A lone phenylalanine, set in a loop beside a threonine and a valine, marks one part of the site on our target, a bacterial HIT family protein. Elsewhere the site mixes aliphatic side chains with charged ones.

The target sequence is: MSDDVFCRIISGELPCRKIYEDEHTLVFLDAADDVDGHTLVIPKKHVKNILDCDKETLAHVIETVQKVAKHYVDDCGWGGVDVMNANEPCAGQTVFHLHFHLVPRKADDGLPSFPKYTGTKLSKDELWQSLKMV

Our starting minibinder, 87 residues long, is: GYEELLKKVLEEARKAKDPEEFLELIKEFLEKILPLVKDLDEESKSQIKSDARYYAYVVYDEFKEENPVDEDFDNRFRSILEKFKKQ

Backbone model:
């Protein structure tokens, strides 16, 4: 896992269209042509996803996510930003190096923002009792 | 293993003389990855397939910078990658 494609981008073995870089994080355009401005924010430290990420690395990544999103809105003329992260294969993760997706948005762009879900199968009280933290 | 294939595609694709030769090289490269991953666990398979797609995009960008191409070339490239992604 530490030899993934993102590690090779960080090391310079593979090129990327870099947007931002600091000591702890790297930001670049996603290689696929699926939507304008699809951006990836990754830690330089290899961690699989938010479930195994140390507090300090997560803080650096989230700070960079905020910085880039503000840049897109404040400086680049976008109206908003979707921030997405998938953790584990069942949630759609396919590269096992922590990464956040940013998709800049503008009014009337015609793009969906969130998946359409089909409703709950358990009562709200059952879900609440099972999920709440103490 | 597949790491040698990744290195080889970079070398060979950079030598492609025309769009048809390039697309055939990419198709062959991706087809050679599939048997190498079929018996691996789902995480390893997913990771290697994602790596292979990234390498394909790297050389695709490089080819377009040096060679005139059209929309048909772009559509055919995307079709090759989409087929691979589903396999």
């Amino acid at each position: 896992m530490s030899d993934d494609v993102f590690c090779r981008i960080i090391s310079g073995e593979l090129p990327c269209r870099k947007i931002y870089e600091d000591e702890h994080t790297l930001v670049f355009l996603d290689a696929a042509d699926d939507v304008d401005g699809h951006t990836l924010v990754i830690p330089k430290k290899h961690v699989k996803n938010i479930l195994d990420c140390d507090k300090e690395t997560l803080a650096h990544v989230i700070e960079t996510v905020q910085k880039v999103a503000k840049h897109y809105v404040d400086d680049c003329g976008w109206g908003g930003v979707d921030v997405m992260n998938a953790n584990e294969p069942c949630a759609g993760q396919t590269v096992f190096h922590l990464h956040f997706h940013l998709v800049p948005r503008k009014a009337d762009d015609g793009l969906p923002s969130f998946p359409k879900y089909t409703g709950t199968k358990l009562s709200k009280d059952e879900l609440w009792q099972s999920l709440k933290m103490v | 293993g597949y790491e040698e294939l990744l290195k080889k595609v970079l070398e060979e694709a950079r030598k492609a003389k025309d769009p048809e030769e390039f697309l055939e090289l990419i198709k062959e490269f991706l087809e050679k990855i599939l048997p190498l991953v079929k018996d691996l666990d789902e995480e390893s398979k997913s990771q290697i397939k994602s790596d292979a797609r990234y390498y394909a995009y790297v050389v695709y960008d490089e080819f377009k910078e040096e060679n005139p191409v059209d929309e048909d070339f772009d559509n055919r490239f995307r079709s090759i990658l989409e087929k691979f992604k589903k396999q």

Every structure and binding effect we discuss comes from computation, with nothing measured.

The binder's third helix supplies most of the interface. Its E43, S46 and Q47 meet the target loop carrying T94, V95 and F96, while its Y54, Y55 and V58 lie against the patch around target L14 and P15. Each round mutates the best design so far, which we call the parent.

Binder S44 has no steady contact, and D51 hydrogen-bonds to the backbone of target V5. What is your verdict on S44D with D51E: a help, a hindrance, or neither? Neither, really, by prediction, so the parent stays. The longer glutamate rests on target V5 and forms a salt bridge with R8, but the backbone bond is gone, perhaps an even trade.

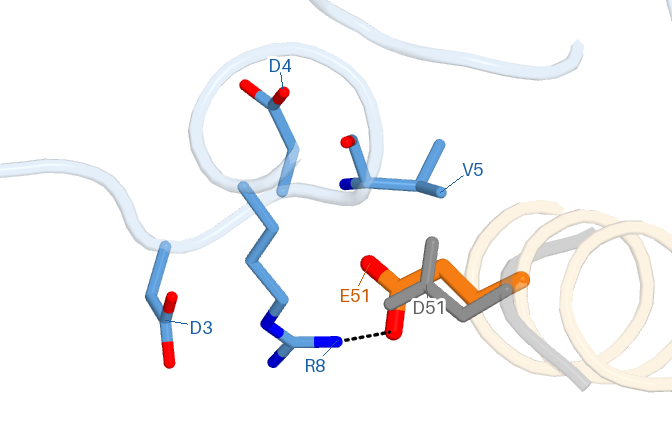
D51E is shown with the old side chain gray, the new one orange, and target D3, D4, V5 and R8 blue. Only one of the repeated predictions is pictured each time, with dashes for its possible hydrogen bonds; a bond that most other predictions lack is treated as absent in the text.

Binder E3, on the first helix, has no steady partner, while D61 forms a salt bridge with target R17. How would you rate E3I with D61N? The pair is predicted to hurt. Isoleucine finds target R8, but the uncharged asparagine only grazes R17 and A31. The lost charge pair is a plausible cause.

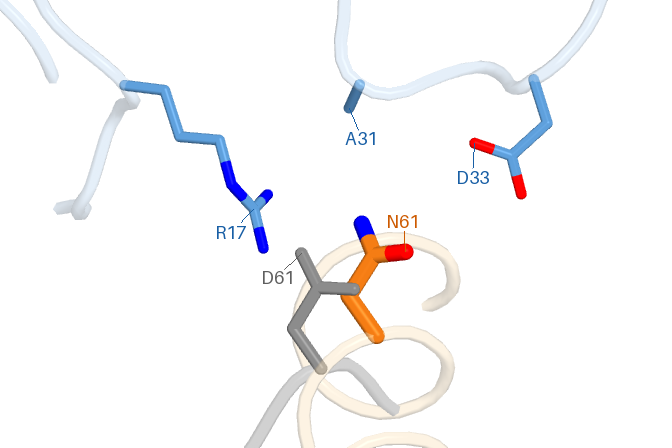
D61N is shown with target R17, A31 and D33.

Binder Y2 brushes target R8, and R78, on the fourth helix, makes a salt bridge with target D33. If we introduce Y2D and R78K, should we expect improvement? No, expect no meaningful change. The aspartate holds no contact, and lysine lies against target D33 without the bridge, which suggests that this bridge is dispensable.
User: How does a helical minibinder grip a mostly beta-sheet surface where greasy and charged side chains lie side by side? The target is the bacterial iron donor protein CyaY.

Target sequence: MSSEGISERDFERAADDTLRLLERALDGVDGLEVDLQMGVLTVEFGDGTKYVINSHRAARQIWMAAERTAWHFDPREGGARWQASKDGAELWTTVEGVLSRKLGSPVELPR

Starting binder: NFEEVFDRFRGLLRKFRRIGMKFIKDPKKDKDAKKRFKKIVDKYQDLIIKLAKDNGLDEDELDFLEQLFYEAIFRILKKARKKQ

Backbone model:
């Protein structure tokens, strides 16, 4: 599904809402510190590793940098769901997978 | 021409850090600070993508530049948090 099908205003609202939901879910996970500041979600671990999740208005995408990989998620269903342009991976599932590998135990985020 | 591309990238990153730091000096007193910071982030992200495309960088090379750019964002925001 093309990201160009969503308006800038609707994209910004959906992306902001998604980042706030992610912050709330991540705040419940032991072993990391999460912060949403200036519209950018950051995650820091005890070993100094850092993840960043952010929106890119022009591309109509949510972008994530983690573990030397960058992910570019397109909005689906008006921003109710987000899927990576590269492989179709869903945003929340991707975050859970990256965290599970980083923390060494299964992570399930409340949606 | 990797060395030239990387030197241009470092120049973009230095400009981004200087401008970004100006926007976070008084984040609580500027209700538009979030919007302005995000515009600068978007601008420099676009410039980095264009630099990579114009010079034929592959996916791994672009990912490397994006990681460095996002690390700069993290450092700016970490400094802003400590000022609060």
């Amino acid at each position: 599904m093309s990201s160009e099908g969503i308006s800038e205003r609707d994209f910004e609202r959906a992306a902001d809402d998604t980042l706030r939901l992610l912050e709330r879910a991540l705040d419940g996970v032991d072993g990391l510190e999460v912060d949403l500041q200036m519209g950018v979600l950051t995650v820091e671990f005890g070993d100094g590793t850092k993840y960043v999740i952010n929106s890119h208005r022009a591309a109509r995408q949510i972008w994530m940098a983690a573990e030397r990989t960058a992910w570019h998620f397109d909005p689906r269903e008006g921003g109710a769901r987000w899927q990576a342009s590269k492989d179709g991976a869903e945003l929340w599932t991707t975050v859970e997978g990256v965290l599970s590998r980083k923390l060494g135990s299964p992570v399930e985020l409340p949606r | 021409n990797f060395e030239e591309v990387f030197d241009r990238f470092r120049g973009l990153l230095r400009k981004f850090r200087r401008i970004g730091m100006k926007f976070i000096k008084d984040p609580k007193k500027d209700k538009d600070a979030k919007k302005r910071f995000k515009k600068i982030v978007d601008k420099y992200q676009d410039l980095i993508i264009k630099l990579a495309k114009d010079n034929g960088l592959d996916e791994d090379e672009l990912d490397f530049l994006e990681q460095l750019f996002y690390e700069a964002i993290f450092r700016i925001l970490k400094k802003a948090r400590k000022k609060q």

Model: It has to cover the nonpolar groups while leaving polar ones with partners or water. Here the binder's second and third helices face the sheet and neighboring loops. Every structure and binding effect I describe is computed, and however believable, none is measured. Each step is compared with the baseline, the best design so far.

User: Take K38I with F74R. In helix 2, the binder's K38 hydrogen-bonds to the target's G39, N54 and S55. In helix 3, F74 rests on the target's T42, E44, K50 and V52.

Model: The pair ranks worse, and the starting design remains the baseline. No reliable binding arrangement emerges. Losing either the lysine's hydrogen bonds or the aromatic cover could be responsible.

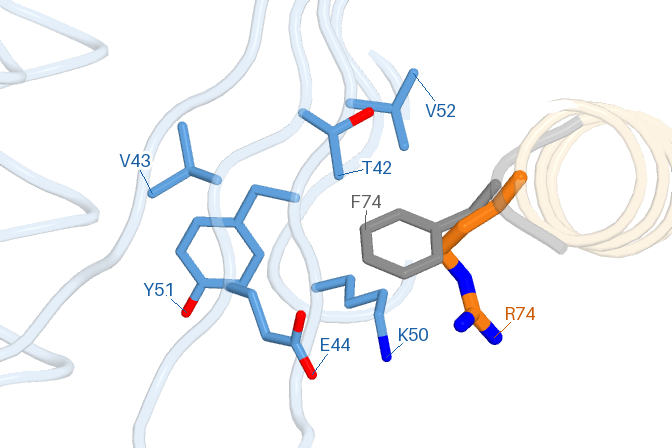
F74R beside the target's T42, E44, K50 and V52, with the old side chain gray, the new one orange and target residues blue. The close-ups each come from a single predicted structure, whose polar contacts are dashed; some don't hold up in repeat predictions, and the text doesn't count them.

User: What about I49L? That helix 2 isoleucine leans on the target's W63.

* * * * * * *

Exercise instructions -
Scan the entries above for the string "sequence" and copy each line that contains it.

Exercise output -
The target sequence is: MSDDVFCRIISGELPCRKIYEDEHTLVFLDAADDVDGHTLVIPKKHVKNILDCDKETLAHVIETVQKVAKHYVDDCGWGGVDVMNANEPCAGQTVFHLHFHLVPRKADDGLPSFPKYTGTKLSKDELWQSLKMV
Target sequence: MSSEGISERDFERAADDTLRLLERALDGVDGLEVDLQMGVLTVEFGDGTKYVINSHRAARQIWMAAERTAWHFDPREGGARWQASKDGAELWTTVEGVLSRKLGSPVELPR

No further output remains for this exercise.